基于MEMS的压电微泵建模与优化

以压电驱动的无阀微泵为研究对象，根据扩张管/收缩管的压力损失系数和连续方程，建立了无阀微泵的理论模型。利用有限元分析软件，建立了无阀微泵有限元模型，进行了耦合场仿真分析。模拟并分析了不同边界条件下驱动电压、电压频率、泵膜厚度、压电薄膜厚度和压电材料对无阀微泵输出特性的影响。仿真结果显示，无阀微泵具有很好的整流特性，并且驱动电压越大，输出特性越好。在局部固定边界条件下，当压电薄膜上施加电场强度为500 V/mm的驱动电压时，存在最优的压电薄膜厚度，使得微泵的输出流量最大。研究结果为无阀微泵的优化设计提供了依据。

Modeling and Optimization of MEMS-based Piezoelectric Micropump

Based on the pressure loss coefficient through diffuser/nozzle elements and conservation equation, the analysis model is established for a valveless micropump excited by the piezoelectric actuator. The finite element model of the valveless micropump is built by using the finite element software, and the coupled-field simulation analysis is carried out. The effects of excitation voltage, voltage frequency, pump membrane thickness, piezoelectric membrane thickness and piezoelectric material on the pump performance are simulated and analyzed under different boundary conditions.
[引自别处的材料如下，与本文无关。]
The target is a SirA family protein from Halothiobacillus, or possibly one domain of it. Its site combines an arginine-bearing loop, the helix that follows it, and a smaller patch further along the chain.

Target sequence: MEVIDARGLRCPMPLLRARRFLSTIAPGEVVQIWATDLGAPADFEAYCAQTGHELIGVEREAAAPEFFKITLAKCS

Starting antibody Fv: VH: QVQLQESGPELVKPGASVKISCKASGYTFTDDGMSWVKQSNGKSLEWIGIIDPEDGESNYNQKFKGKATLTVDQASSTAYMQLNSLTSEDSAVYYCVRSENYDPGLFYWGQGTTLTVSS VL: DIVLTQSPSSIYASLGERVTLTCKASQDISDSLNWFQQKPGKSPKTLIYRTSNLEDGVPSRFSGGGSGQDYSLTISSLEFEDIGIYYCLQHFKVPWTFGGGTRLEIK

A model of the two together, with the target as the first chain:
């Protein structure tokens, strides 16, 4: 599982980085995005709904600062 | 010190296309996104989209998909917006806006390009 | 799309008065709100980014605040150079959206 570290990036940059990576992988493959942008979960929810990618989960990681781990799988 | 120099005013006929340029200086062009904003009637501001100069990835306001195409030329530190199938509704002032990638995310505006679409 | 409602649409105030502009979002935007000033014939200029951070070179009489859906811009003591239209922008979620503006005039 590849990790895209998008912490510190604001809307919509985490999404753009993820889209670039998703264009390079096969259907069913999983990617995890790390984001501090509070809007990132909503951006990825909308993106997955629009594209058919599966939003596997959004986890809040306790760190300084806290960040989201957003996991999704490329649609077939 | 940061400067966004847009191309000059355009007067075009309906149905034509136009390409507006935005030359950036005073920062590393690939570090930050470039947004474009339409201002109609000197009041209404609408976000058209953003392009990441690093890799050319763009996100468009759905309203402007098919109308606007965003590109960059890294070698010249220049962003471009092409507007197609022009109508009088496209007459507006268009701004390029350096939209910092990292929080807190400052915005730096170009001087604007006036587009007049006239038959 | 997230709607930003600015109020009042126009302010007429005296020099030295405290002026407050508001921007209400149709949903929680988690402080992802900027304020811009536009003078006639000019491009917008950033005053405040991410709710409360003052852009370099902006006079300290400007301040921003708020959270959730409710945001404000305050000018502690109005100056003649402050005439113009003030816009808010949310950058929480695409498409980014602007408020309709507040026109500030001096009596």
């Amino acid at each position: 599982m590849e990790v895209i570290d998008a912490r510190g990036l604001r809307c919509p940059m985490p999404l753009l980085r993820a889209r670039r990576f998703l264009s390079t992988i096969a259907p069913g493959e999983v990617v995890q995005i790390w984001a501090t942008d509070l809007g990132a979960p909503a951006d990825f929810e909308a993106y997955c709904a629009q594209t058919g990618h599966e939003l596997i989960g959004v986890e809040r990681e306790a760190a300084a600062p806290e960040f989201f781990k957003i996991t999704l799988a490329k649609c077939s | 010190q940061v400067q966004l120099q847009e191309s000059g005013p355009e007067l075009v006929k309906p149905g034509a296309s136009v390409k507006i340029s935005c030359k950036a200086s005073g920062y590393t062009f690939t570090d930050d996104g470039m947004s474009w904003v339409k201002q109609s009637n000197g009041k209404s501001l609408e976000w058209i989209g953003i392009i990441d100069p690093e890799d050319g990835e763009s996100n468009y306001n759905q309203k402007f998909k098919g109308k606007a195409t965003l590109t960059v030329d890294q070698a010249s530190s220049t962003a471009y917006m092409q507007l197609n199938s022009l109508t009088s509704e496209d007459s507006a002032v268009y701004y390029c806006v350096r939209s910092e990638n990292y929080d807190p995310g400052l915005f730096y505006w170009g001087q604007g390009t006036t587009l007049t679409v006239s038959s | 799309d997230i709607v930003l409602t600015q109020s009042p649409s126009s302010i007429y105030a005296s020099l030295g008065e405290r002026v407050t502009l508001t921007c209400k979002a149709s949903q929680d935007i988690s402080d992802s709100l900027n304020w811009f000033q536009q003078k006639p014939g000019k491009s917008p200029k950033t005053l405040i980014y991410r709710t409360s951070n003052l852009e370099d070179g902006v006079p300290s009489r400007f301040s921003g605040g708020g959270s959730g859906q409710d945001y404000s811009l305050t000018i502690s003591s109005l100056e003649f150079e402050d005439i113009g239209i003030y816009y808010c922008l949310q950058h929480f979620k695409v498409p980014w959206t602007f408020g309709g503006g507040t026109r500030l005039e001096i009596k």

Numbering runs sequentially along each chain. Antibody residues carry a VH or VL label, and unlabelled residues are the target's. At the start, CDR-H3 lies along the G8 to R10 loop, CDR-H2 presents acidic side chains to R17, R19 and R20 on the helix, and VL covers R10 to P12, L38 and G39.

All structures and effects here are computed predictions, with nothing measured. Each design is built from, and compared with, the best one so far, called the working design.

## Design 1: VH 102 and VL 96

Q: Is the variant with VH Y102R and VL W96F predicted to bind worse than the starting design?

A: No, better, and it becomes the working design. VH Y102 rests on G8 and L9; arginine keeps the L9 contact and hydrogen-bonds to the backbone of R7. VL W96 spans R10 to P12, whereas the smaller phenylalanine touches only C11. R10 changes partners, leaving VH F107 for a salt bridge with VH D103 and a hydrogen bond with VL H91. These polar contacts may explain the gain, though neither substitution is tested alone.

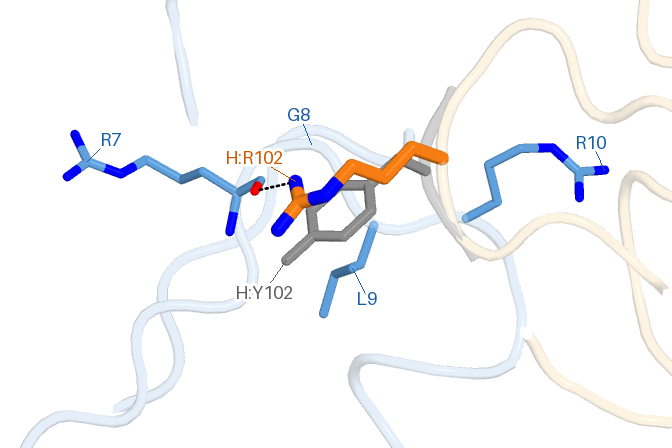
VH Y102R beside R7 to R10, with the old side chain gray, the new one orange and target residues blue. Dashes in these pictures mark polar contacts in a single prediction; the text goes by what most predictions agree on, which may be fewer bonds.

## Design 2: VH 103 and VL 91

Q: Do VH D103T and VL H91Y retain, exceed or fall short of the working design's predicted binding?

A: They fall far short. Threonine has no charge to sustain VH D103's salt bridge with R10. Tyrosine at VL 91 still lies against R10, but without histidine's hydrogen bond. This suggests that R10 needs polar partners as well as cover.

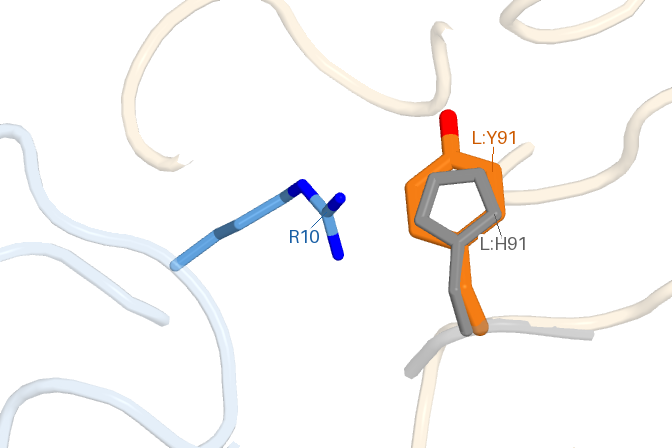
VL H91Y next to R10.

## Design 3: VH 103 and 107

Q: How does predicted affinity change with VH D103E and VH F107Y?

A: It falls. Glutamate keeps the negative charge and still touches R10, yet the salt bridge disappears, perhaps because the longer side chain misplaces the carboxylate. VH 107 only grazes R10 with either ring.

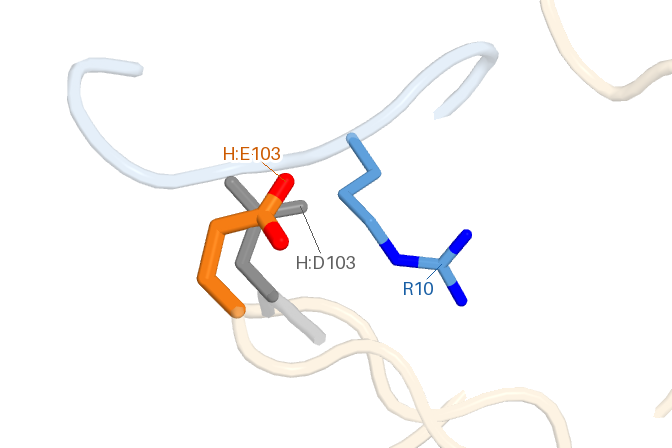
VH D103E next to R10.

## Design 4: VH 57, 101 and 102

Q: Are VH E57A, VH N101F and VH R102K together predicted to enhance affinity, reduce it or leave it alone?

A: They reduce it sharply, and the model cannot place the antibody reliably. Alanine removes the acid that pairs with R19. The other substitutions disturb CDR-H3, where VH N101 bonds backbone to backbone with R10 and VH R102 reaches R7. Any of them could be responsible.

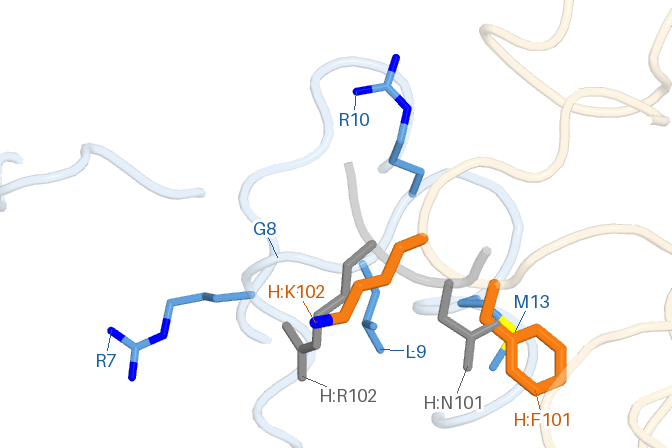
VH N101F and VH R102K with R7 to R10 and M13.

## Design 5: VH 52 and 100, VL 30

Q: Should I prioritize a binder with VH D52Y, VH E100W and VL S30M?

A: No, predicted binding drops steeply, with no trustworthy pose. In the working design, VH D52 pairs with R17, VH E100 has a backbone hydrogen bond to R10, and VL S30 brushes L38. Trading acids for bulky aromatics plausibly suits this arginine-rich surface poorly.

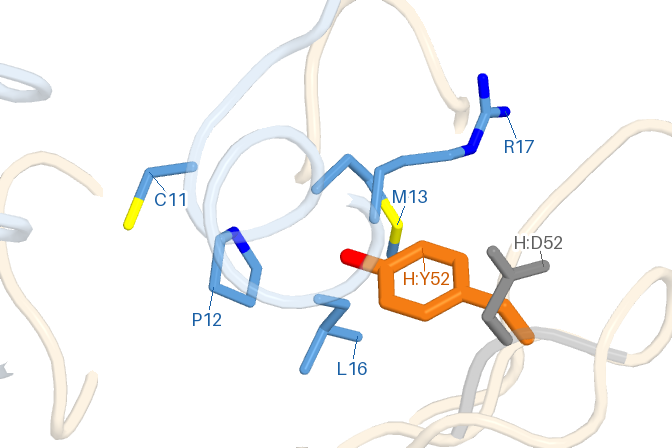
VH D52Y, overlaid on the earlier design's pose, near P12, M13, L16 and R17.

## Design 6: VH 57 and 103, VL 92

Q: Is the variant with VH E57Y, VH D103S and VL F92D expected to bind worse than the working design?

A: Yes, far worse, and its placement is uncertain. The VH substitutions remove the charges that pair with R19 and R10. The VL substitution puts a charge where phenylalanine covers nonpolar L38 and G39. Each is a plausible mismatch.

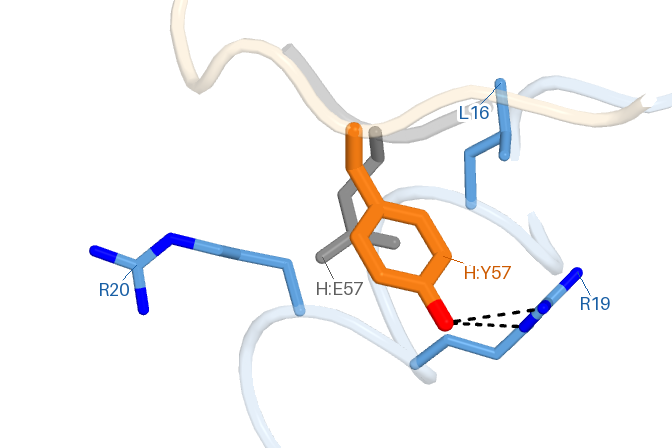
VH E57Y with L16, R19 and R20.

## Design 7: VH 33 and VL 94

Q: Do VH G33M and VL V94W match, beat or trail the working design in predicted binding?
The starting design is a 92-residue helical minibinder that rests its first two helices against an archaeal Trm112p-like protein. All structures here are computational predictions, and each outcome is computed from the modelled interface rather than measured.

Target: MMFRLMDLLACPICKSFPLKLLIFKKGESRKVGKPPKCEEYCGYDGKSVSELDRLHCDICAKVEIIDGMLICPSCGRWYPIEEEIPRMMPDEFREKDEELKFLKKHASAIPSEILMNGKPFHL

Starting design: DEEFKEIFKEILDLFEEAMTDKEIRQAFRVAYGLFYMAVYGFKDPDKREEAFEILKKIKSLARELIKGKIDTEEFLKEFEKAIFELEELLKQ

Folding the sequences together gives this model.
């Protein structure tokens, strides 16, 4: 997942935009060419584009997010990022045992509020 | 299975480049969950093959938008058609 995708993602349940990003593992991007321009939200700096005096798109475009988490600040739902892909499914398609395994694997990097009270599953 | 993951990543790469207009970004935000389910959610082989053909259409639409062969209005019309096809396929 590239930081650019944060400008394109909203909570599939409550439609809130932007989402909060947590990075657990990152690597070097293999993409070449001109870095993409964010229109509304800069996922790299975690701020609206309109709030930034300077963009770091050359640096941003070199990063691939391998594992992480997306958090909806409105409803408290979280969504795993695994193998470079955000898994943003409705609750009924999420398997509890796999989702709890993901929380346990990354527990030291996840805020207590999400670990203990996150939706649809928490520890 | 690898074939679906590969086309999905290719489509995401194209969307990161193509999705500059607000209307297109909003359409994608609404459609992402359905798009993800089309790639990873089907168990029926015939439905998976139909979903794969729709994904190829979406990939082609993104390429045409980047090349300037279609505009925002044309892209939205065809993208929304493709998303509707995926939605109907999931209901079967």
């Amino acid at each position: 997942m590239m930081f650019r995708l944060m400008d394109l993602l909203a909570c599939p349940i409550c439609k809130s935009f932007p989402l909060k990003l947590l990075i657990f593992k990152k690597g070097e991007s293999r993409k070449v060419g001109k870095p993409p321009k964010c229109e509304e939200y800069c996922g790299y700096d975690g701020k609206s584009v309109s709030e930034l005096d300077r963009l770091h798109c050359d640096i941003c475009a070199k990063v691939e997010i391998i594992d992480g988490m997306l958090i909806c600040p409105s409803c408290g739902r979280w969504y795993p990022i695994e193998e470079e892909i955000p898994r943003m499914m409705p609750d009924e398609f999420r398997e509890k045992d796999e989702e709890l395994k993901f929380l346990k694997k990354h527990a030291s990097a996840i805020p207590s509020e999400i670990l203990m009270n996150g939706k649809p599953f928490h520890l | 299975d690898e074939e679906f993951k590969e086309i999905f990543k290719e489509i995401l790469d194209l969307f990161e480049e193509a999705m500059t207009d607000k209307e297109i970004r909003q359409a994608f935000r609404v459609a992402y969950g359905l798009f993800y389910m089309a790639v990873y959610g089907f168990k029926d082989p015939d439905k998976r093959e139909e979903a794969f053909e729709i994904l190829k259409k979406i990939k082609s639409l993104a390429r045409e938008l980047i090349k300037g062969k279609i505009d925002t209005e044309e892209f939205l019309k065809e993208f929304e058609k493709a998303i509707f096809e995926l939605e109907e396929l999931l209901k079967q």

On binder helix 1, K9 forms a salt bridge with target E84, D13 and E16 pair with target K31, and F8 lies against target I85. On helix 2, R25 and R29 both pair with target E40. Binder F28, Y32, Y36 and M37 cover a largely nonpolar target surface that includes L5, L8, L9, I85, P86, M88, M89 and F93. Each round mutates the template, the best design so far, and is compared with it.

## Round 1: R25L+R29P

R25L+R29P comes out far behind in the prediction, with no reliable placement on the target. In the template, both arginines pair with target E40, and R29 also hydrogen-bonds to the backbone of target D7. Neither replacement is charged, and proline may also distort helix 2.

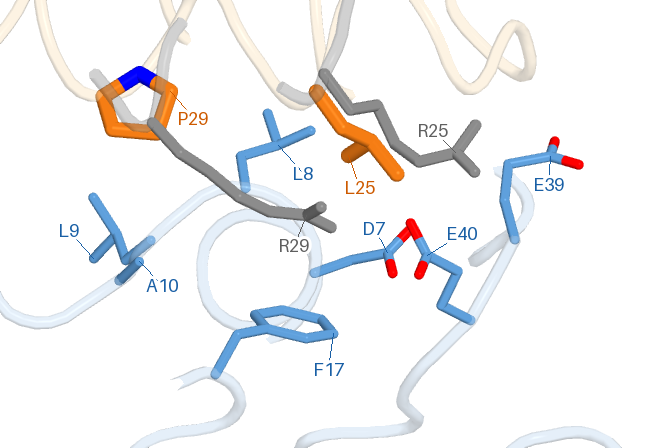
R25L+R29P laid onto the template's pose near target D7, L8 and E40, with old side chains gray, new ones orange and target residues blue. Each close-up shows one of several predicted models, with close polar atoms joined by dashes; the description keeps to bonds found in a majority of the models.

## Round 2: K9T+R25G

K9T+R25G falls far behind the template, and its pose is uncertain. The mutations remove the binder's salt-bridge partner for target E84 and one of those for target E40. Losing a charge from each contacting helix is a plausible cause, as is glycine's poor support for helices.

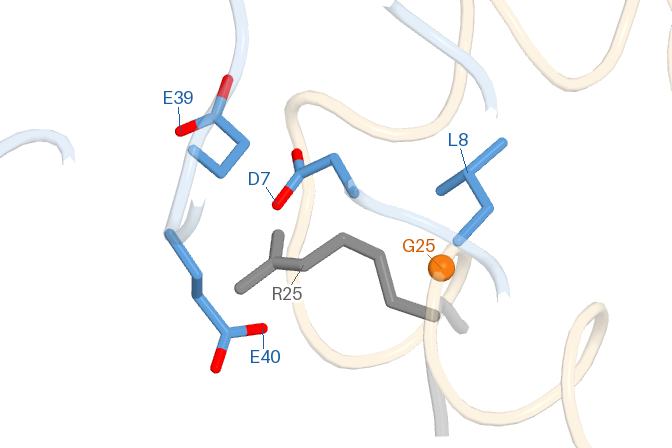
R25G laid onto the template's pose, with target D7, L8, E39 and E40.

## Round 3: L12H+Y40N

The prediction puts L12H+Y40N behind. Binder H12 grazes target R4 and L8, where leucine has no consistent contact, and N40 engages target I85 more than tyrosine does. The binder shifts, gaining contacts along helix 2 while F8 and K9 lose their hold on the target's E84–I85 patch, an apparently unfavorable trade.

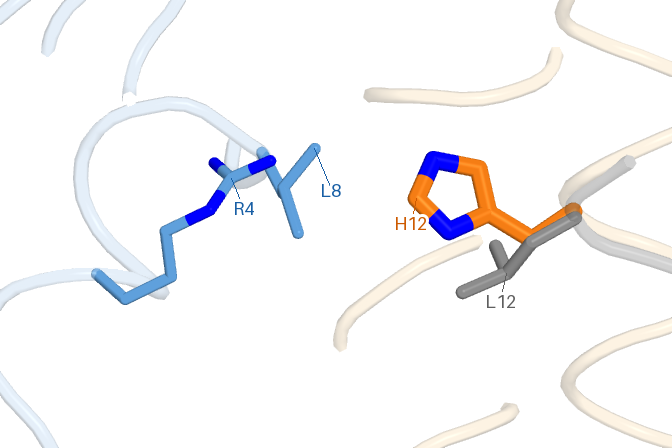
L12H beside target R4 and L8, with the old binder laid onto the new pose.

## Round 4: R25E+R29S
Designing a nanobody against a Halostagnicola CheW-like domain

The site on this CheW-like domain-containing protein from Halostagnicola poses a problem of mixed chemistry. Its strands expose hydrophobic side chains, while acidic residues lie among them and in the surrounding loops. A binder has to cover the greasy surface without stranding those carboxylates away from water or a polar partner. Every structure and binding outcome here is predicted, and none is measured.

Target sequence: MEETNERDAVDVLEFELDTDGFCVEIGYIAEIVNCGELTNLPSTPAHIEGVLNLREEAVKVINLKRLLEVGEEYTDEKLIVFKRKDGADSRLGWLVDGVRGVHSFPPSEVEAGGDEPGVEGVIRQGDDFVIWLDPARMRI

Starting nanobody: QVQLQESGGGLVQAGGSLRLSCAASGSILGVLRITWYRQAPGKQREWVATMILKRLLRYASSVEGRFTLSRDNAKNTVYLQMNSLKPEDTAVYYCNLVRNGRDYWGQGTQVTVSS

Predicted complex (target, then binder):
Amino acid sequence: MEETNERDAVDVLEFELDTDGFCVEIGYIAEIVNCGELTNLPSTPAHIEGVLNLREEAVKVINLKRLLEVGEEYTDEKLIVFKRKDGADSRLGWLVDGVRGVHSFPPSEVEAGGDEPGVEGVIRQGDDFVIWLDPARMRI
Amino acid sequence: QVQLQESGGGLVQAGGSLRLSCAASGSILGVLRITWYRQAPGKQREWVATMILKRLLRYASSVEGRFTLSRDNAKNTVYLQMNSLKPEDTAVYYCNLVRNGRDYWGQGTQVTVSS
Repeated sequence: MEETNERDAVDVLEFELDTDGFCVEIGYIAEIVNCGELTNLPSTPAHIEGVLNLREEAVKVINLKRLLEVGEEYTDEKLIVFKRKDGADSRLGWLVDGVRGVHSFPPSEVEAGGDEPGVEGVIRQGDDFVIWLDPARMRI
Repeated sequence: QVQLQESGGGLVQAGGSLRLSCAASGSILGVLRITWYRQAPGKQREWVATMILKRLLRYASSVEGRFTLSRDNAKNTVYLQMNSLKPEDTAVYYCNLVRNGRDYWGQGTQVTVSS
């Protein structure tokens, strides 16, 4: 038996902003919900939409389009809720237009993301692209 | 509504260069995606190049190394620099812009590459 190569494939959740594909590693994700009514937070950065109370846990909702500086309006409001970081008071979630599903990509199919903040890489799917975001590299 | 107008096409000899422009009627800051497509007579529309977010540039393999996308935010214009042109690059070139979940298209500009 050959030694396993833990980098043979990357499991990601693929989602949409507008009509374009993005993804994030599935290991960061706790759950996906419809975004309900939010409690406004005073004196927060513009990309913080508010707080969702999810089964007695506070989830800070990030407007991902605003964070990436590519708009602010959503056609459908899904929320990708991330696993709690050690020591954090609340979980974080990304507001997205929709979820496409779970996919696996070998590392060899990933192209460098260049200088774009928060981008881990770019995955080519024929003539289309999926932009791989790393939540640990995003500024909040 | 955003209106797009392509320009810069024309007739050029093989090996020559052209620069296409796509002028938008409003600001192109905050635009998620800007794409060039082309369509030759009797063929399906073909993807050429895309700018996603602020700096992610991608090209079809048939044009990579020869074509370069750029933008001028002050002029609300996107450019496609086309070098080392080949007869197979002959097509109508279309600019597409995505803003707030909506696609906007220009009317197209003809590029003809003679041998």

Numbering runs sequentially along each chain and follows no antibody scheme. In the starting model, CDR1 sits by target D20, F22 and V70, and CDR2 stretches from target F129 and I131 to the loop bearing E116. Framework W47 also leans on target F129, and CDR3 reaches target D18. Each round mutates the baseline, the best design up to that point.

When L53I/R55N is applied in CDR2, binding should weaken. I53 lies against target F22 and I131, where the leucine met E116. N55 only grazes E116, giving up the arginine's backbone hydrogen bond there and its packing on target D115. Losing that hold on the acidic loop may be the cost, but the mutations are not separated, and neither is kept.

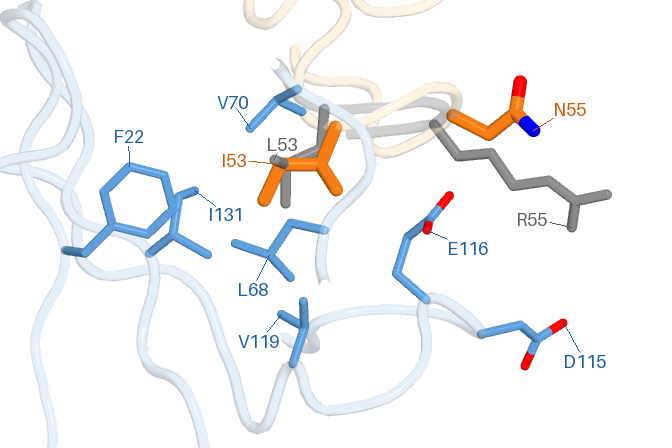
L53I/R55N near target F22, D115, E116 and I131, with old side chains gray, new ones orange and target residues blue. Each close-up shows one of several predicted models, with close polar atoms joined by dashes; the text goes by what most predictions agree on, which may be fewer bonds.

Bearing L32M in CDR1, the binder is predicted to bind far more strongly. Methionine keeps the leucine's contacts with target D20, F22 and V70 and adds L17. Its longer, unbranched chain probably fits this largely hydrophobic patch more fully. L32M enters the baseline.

The results show the valveless micropump has good flow rectification, and its output characteristics increase with the increase of the excitation voltage. There is an optimal piezoelectric membrane thickness for the largest flow under the partly clamped boundary condition and the electric-field strength of 500 V/mm. These results are helpful to designing the optimal valveless micropump.